- Opening Delimiter -

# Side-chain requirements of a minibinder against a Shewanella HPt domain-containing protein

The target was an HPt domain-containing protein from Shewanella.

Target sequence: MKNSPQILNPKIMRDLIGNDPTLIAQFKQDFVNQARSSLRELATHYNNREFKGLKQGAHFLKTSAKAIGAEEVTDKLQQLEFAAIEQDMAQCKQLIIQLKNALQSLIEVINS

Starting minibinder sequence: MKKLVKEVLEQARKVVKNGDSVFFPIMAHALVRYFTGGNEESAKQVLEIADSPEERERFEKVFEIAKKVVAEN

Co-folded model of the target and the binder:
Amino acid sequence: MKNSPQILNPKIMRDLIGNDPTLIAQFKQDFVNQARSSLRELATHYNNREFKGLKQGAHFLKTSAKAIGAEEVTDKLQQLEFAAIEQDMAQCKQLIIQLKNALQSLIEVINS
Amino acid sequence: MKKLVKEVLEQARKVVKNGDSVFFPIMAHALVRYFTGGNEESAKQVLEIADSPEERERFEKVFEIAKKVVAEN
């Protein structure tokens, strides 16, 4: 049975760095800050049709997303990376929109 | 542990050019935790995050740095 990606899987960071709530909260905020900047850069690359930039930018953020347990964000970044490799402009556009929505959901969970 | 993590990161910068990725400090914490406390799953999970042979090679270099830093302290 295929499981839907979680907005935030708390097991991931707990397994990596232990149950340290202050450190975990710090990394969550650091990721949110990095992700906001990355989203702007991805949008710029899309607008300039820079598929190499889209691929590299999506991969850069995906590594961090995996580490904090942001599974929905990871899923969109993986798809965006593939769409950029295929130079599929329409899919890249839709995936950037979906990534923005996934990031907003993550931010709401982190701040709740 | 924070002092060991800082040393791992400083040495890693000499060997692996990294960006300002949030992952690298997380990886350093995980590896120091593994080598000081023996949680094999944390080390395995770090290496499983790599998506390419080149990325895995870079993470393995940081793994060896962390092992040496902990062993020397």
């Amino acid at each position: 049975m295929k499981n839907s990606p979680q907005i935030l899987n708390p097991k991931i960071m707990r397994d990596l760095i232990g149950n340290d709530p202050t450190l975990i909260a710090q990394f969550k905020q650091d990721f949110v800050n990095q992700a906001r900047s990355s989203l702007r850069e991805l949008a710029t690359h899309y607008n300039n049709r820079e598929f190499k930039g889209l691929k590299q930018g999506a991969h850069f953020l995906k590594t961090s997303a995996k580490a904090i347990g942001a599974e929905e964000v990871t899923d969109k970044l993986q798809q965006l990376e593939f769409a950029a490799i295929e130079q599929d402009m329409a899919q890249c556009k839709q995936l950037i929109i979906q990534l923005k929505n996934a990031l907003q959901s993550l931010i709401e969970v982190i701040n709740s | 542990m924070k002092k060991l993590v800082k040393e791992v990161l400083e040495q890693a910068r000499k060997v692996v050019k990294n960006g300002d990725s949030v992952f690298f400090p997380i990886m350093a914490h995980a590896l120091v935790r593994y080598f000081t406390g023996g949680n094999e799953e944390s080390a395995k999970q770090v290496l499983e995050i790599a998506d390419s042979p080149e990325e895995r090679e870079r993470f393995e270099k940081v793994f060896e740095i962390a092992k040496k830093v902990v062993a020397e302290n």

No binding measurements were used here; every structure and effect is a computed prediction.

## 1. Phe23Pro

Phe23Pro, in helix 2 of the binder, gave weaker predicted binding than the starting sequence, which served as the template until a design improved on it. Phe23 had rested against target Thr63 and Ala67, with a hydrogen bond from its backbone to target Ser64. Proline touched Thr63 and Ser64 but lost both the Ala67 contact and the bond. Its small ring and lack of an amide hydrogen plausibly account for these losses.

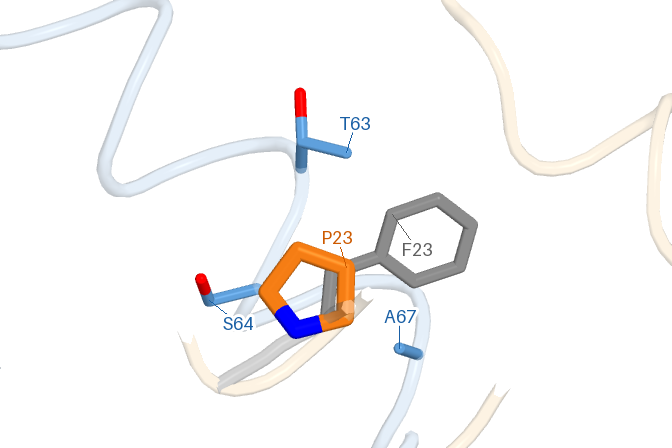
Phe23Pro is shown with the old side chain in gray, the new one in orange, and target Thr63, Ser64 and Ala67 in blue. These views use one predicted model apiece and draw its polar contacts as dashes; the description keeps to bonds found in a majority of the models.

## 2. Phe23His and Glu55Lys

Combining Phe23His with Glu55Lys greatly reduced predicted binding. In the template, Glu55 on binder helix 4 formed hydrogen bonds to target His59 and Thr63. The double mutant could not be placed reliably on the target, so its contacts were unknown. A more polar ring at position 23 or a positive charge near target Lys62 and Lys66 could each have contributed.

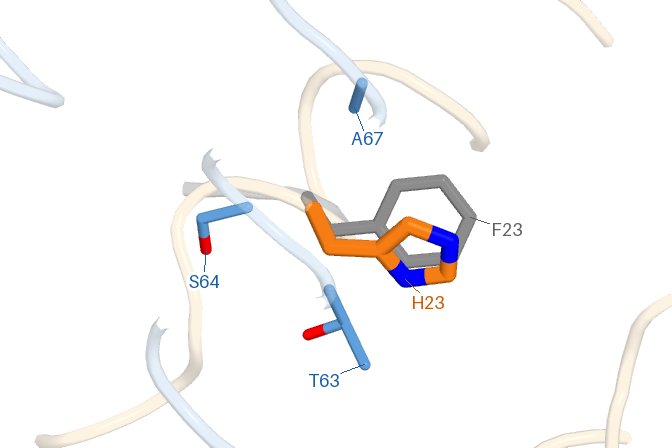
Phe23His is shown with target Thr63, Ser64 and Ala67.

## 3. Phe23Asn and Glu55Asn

- Closing Delimiter -

WHAT IS EXPECTED -> Without the pictures, write out every line above exactly as it appears.

YOUR SOLUTION ->
# Side-chain requirements of a minibinder against a Shewanella HPt domain-containing protein

The target was an HPt domain-containing protein from Shewanella.

Target sequence: MKNSPQILNPKIMRDLIGNDPTLIAQFKQDFVNQARSSLRELATHYNNREFKGLKQGAHFLKTSAKAIGAEEVTDKLQQLEFAAIEQDMAQCKQLIIQLKNALQSLIEVINS

Starting minibinder sequence: MKKLVKEVLEQARKVVKNGDSVFFPIMAHALVRYFTGGNEESAKQVLEIADSPEERERFEKVFEIAKKVVAEN

Co-folded model of the target and the binder:
Amino acid sequence: MKNSPQILNPKIMRDLIGNDPTLIAQFKQDFVNQARSSLRELATHYNNREFKGLKQGAHFLKTSAKAIGAEEVTDKLQQLEFAAIEQDMAQCKQLIIQLKNALQSLIEVINS
Amino acid sequence: MKKLVKEVLEQARKVVKNGDSVFFPIMAHALVRYFTGGNEESAKQVLEIADSPEERERFEKVFEIAKKVVAEN
């Protein structure tokens, strides 16, 4: 049975760095800050049709997303990376929109 | 542990050019935790995050740095 990606899987960071709530909260905020900047850069690359930039930018953020347990964000970044490799402009556009929505959901969970 | 993590990161910068990725400090914490406390799953999970042979090679270099830093302290 295929499981839907979680907005935030708390097991991931707990397994990596232990149950340290202050450190975990710090990394969550650091990721949110990095992700906001990355989203702007991805949008710029899309607008300039820079598929190499889209691929590299999506991969850069995906590594961090995996580490904090942001599974929905990871899923969109993986798809965006593939769409950029295929130079599929329409899919890249839709995936950037979906990534923005996934990031907003993550931010709401982190701040709740 | 924070002092060991800082040393791992400083040495890693000499060997692996990294960006300002949030992952690298997380990886350093995980590896120091593994080598000081023996949680094999944390080390395995770090290496499983790599998506390419080149990325895995870079993470393995940081793994060896962390092992040496902990062993020397």
């Amino acid at each position: 049975m295929k499981n839907s990606p979680q907005i935030l899987n708390p097991k991931i960071m707990r397994d990596l760095i232990g149950n340290d709530p202050t450190l975990i909260a710090q990394f969550k905020q650091d990721f949110v800050n990095q992700a906001r900047s990355s989203l702007r850069e991805l949008a710029t690359h899309y607008n300039n049709r820079e598929f190499k930039g889209l691929k590299q930018g999506a991969h850069f953020l995906k590594t961090s997303a995996k580490a904090i347990g942001a599974e929905e964000v990871t899923d969109k970044l993986q798809q965006l990376e593939f769409a950029a490799i295929e130079q599929d402009m329409a899919q890249c556009k839709q995936l950037i929109i979906q990534l923005k929505n996934a990031l907003q959901s993550l931010i709401e969970v982190i701040n709740s | 542990m924070k002092k060991l993590v800082k040393e791992v990161l400083e040495q890693a910068r000499k060997v692996v050019k990294n960006g300002d990725s949030v992952f690298f400090p997380i990886m350093a914490h995980a590896l120091v935790r593994y080598f000081t406390g023996g949680n094999e799953e944390s080390a395995k999970q770090v290496l499983e995050i790599a998506d390419s042979p080149e990325e895995r090679e870079r993470f393995e270099k940081v793994f060896e740095i962390a092992k040496k830093v902990v062993a020397e302290n």

No binding measurements were used here; every structure and effect is a computed prediction.

## 1. Phe23Pro

Phe23Pro, in helix 2 of the binder, gave weaker predicted binding than the starting sequence, which served as the template until a design improved on it. Phe23 had rested against target Thr63 and Ala67, with a hydrogen bond from its backbone to target Ser64. Proline touched Thr63 and Ser64 but lost both the Ala67 contact and the bond. Its small ring and lack of an amide hydrogen plausibly account for these losses.

Phe23Pro is shown with the old side chain in gray, the new one in orange, and target Thr63, Ser64 and Ala67 in blue. These views use one predicted model apiece and draw its polar contacts as dashes; the description keeps to bonds found in a majority of the models.

## 2. Phe23His and Glu55Lys

Combining Phe23His with Glu55Lys greatly reduced predicted binding. In the template, Glu55 on binder helix 4 formed hydrogen bonds to target His59 and Thr63. The double mutant could not be placed reliably on the target, so its contacts were unknown. A more polar ring at position 23 or a positive charge near target Lys62 and Lys66 could each have contributed.

Phe23His is shown with target Thr63, Ser64 and Ala67.

## 3. Phe23Asn and Glu55Asn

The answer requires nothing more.